Thanking Trump for his nomination, Kennedy wrote on X: “I look forward to working with the more than 80,000 employees at HHS to free the agencies from the smothering cloud of corporate capture so they can pursue their mission to make Americans once again the healthiest people on Earth.”
Industry groups gave Kennedy’s appointment a guarded reception, with the Consumer Brands Association, whose members include Nestlé and PepsiCo, noting that the agencies within HHS “operate under a science and risk-based mandate and it is critical that framework remains under the new administration”.

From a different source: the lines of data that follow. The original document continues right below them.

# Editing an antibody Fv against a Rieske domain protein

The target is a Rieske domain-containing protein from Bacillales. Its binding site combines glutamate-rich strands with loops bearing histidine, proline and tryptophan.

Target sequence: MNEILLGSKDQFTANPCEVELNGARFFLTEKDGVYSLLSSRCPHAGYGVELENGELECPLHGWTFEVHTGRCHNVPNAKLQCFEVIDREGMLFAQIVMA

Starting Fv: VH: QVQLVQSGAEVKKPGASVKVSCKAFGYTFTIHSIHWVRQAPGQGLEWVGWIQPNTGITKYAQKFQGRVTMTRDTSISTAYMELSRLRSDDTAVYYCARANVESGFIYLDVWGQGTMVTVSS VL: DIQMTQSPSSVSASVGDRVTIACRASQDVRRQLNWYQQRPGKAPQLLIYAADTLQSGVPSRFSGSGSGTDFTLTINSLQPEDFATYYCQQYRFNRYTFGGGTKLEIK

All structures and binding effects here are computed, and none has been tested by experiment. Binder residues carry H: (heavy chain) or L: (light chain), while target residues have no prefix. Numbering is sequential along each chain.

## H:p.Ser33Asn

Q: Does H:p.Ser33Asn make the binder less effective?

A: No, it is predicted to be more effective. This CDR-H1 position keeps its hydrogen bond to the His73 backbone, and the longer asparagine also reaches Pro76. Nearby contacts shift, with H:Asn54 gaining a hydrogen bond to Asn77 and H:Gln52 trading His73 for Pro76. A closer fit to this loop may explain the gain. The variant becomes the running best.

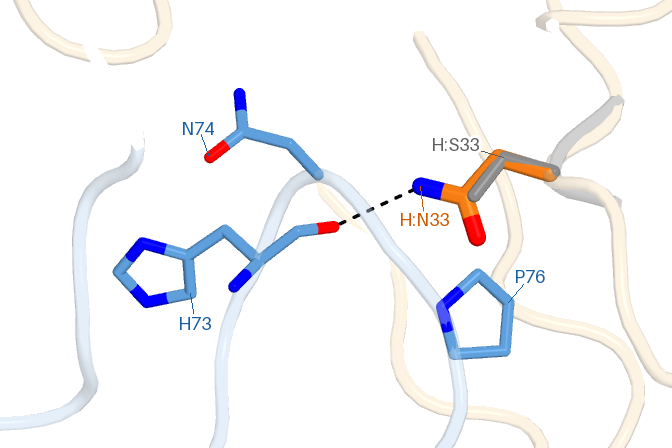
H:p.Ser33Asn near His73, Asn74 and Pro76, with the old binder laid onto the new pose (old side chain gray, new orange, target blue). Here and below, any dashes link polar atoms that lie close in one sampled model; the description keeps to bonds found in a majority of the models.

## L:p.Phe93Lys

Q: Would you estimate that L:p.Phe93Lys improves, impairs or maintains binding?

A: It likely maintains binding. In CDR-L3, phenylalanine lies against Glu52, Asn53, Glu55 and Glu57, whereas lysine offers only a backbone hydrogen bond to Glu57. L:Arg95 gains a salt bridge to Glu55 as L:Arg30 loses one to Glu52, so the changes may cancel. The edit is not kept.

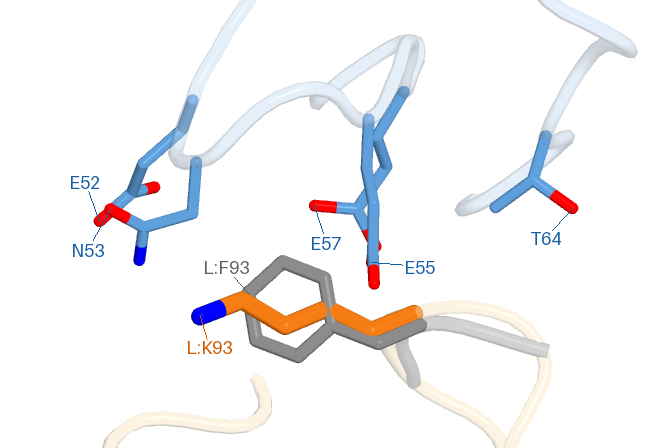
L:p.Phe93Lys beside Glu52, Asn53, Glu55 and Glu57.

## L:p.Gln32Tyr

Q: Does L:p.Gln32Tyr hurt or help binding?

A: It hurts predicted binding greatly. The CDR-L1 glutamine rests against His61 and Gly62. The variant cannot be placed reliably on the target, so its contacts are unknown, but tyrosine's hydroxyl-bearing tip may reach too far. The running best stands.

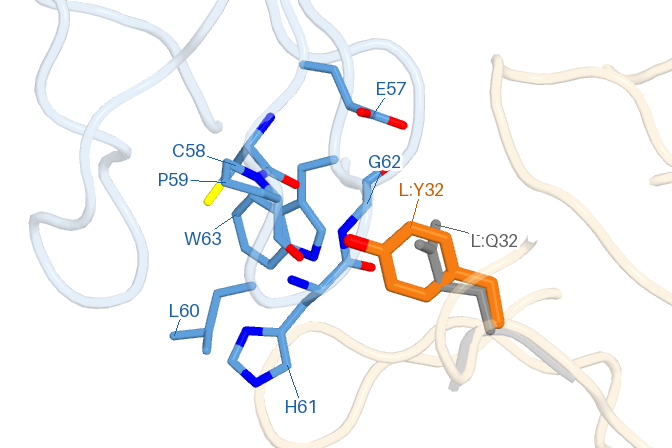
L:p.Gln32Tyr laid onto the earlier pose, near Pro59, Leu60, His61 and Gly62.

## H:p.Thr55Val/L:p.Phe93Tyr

Kennedy, the son of the late attorney-general Robert Kennedy, beat a number of other candidates for the job, including former housing secretary and neurosurgeon Ben Carson and ex-Louisiana governor Bobby Jindal, according to a person close to discussions.
The nomination repays Kennedy for dropping his own campaign for the presidency and backing Trump instead, helping to deliver votes for the former president, the person said.
Kennedy’s nomination as the country’s top health official is likely to spark alarm among public health experts and pharmaceutical groups. He has described the Covid-19 jab as “the deadliest vaccine ever made” and last year said the virus was “ethnically targeted” to spare Ashkenazi Jews and Chinese people.
Democrat Senator Ron Wyden, chair of the Senate finance committee, said after the announcement that Kennedy’s “outlandish views on basic scientific facts are disturbing and should worry all parents who expect schools and other public spaces to be safe for their children”.
Bill Cassidy, the top Republican on the Senate health committee, praised the pick, and said Kennedy “championed issues like healthy foods and the need for greater transparency in our public health infrastructure”.
Kennedy has said he would reorient government resources to tackle chronic disease instead of spending money on prescription drugs, as well as floating the idea of removing fluoride from the water system and to take on food companies over the additives in food.
The S&P XBI index of smaller biotech companies fell sharply at the end of the day as investors digested the announcement, closing down 3 per cent.
In an interview with NBC News last week, Kennedy insisted that “if vaccines are working for somebody, I’m not going to take them away. People ought to have choice.” But he added that he would remove “entire departments” of the FDA.
Kennedy’s appointment sets the stage for some of his allies to be appointed to other health agencies, such as the FDA, CDC and the National Institutes of Health. Healthcare influencers and entrepreneur siblings Calley and Casey Means, who are advising Kennedy, as well as Stanford professor Jay Bhattacharya, who opposed the widescale rollout of Covid-19 vaccines, have been jockeying for positions, according to a person close to discussions.
Health officials from Trump’s former administration, including Joe Grogan, Eric Hargan and Paul Mango, are also in the running for roles.
Trump also said on Thursday that he would name North Dakota governor Doug Burgum as secretary of the interior, giving the billionaire businessman a powerful role in the incoming administration’s efforts to boost domestic energy production.